YOUR ASSIGNMENT →
Your answer must consist solely of the lines from the start of the entries below through the line with "The predicted pose", unchanged.

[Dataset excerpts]
════════════════════
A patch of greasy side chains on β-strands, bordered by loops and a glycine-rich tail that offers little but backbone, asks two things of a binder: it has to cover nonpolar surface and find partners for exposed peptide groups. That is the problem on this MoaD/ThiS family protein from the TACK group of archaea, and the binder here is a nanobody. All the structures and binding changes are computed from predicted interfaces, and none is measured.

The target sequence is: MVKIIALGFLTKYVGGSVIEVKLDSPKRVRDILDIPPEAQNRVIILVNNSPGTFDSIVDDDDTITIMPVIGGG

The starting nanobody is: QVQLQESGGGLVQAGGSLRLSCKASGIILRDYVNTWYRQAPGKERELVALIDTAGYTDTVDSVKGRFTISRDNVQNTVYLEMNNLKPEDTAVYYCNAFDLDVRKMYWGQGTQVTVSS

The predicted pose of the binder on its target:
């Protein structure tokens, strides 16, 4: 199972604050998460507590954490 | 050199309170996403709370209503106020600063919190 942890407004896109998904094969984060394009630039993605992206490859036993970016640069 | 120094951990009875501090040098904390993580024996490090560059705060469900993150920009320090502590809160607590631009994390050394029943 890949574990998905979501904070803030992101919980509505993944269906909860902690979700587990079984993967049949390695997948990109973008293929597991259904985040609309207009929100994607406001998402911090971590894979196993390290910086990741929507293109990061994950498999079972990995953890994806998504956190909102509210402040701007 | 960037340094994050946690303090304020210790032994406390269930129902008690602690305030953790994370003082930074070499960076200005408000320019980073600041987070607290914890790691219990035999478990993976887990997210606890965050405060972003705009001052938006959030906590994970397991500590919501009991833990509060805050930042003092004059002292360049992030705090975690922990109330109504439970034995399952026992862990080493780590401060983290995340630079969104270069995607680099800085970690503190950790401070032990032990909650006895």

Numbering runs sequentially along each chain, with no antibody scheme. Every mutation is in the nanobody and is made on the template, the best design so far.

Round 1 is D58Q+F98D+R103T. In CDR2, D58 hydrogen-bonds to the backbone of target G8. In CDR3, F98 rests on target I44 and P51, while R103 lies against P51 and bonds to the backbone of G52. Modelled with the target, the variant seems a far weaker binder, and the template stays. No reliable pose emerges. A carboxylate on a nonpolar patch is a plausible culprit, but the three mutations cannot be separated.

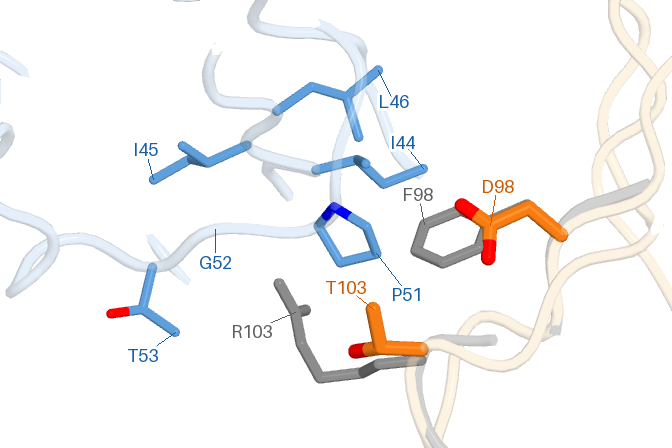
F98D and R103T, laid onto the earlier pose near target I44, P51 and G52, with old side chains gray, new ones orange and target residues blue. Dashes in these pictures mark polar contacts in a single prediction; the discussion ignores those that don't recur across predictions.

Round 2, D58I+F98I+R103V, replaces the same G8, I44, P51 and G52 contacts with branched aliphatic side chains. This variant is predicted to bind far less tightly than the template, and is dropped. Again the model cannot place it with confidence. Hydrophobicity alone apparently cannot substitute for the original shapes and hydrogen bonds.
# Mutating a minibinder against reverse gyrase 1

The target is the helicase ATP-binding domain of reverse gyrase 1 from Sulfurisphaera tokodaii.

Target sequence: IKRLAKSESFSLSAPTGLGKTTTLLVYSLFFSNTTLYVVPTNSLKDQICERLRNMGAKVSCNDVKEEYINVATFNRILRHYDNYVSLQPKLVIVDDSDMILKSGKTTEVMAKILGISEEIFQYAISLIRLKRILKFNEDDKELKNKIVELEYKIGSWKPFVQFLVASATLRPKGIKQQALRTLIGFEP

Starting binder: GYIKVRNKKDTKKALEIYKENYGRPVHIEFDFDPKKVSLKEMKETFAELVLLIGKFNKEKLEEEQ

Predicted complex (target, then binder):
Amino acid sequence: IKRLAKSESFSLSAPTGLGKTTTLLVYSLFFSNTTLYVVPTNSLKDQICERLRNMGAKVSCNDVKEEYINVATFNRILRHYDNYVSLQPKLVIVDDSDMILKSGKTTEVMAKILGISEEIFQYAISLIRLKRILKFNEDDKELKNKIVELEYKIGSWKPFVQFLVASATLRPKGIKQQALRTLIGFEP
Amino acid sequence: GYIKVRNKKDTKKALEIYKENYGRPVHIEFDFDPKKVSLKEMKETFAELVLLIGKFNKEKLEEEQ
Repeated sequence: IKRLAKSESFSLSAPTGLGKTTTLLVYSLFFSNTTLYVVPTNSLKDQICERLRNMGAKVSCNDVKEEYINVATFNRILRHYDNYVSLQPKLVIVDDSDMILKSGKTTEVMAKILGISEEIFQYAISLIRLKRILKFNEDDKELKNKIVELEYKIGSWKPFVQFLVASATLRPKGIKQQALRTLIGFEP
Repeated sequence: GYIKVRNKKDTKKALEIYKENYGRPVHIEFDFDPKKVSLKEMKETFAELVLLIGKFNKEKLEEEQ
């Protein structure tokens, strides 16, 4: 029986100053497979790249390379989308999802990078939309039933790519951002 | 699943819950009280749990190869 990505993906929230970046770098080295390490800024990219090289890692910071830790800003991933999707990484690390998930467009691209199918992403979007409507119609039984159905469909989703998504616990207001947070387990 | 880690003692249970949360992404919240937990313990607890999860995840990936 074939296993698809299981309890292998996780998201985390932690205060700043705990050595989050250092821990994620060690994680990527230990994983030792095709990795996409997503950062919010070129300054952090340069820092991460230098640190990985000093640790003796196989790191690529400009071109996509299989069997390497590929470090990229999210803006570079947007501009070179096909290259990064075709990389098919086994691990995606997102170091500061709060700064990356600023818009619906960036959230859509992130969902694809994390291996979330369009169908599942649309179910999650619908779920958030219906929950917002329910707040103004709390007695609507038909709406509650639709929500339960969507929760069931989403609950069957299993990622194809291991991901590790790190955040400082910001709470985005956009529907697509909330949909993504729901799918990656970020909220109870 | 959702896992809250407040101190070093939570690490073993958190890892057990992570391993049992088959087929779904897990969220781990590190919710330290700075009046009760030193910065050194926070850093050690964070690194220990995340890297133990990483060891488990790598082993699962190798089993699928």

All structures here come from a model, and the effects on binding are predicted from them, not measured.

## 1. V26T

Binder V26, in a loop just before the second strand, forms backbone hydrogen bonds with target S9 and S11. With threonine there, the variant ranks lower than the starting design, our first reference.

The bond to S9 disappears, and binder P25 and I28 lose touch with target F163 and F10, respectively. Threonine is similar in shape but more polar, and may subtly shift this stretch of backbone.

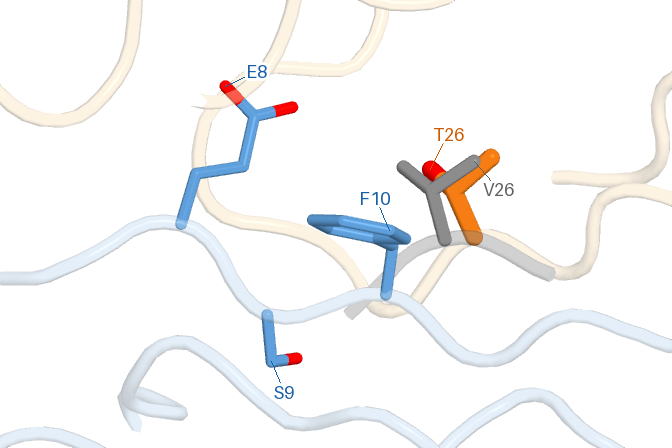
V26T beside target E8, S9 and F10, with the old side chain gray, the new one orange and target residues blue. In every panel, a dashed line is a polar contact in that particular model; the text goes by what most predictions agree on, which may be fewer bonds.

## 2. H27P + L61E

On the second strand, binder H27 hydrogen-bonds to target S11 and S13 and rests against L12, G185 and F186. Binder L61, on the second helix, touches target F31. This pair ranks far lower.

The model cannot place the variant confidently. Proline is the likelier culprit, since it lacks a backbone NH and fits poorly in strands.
════════════════════
EXERCISE RESULT →
A patch of greasy side chains on β-strands, bordered by loops and a glycine-rich tail that offers little but backbone, asks two things of a binder: it has to cover nonpolar surface and find partners for exposed peptide groups. That is the problem on this MoaD/ThiS family protein from the TACK group of archaea, and the binder here is a nanobody. All the structures and binding changes are computed from predicted interfaces, and none is measured.

The target sequence is: MVKIIALGFLTKYVGGSVIEVKLDSPKRVRDILDIPPEAQNRVIILVNNSPGTFDSIVDDDDTITIMPVIGGG

The starting nanobody is: QVQLQESGGGLVQAGGSLRLSCKASGIILRDYVNTWYRQAPGKERELVALIDTAGYTDTVDSVKGRFTISRDNVQNTVYLEMNNLKPEDTAVYYCNAFDLDVRKMYWGQGTQVTVSS

The predicted pose of the binder on its target:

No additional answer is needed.